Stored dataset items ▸
# # #

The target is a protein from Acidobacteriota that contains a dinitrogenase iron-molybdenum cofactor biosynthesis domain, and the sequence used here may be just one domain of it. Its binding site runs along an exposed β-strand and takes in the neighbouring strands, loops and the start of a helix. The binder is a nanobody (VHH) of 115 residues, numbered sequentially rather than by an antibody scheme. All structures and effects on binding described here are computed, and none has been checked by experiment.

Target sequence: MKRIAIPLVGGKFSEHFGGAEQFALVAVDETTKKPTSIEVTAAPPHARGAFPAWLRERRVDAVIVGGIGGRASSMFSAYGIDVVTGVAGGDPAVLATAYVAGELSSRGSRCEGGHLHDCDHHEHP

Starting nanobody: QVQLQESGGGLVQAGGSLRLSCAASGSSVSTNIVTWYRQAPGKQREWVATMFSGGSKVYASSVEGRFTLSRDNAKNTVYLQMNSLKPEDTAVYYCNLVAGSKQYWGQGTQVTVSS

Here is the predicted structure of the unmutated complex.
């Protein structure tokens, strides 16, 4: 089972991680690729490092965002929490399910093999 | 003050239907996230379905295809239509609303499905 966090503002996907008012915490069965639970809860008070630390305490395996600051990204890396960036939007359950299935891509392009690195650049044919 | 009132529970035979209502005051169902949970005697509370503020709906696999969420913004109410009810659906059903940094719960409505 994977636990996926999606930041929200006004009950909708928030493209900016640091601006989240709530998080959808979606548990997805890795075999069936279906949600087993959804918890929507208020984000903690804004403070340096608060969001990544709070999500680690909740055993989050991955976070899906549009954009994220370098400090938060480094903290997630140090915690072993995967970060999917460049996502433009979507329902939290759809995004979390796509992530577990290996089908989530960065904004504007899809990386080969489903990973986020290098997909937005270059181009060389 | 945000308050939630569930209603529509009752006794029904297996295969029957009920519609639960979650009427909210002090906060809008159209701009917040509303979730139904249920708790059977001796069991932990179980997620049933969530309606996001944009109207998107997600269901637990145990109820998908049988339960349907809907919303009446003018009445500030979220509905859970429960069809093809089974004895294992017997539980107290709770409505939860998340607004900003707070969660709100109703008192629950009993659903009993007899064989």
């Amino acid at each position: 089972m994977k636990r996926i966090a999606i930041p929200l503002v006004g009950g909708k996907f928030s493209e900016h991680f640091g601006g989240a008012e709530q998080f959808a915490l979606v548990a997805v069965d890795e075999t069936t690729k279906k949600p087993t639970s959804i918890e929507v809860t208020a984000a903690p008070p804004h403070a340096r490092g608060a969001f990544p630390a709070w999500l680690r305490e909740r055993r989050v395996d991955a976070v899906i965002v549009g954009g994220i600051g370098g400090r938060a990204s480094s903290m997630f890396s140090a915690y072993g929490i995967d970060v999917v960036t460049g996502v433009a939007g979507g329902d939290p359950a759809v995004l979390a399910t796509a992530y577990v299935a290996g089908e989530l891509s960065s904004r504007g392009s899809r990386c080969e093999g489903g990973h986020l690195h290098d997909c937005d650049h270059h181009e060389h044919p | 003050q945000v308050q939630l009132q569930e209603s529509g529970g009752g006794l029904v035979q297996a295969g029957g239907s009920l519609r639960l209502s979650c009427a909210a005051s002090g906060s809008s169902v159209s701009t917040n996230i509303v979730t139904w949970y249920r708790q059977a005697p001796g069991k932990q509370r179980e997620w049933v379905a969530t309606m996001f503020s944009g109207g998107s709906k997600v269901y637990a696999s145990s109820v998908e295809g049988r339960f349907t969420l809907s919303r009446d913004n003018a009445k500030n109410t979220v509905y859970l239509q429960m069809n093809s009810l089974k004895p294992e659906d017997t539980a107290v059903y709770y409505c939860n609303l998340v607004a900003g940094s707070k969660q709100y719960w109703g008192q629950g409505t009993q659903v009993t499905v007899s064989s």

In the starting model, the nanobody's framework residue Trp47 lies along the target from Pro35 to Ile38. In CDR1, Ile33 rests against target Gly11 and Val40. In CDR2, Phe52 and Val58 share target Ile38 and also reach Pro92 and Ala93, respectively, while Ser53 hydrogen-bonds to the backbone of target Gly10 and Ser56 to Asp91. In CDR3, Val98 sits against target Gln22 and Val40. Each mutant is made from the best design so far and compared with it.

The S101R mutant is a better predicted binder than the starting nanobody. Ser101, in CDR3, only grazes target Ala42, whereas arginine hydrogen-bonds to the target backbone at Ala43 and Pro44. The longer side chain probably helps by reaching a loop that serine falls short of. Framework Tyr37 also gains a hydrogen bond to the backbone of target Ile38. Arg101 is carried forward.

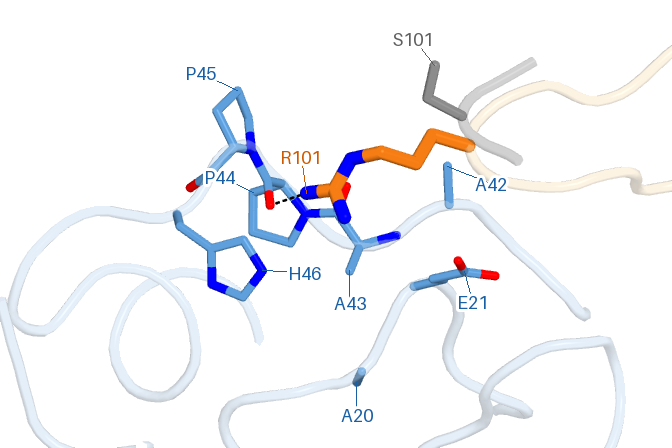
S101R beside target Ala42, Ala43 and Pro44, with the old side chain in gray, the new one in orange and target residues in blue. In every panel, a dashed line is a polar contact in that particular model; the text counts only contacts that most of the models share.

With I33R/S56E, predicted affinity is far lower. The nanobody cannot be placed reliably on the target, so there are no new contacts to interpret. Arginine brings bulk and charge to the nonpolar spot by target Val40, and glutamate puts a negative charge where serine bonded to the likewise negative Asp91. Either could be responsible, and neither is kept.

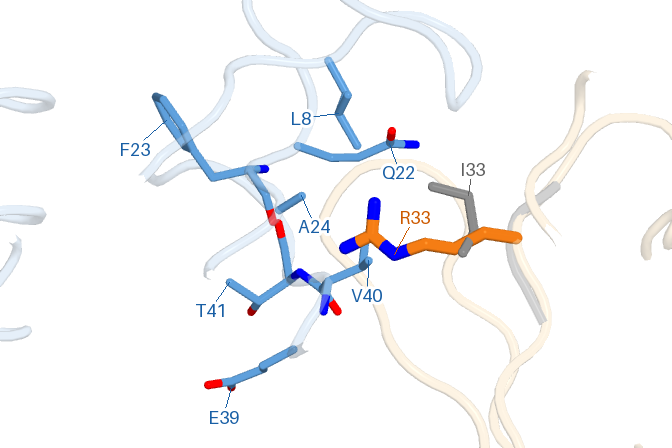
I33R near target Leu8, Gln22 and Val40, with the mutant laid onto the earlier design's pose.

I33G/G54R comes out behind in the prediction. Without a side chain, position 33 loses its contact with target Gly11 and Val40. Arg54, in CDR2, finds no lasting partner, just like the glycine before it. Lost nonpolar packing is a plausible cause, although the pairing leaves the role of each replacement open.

# # #

EXERCISE ▸ Exactly the lines running from the top of the records to the line that contains "Here is the", inclusive, must be set down, and nothing more.

THE COMPLETED TASK ▸
The target is a protein from Acidobacteriota that contains a dinitrogenase iron-molybdenum cofactor biosynthesis domain, and the sequence used here may be just one domain of it. Its binding site runs along an exposed β-strand and takes in the neighbouring strands, loops and the start of a helix. The binder is a nanobody (VHH) of 115 residues, numbered sequentially rather than by an antibody scheme. All structures and effects on binding described here are computed, and none has been checked by experiment.

Target sequence: MKRIAIPLVGGKFSEHFGGAEQFALVAVDETTKKPTSIEVTAAPPHARGAFPAWLRERRVDAVIVGGIGGRASSMFSAYGIDVVTGVAGGDPAVLATAYVAGELSSRGSRCEGGHLHDCDHHEHP

Starting nanobody: QVQLQESGGGLVQAGGSLRLSCAASGSSVSTNIVTWYRQAPGKQREWVATMFSGGSKVYASSVEGRFTLSRDNAKNTVYLQMNSLKPEDTAVYYCNLVAGSKQYWGQGTQVTVSS

Here is the predicted structure of the unmutated complex.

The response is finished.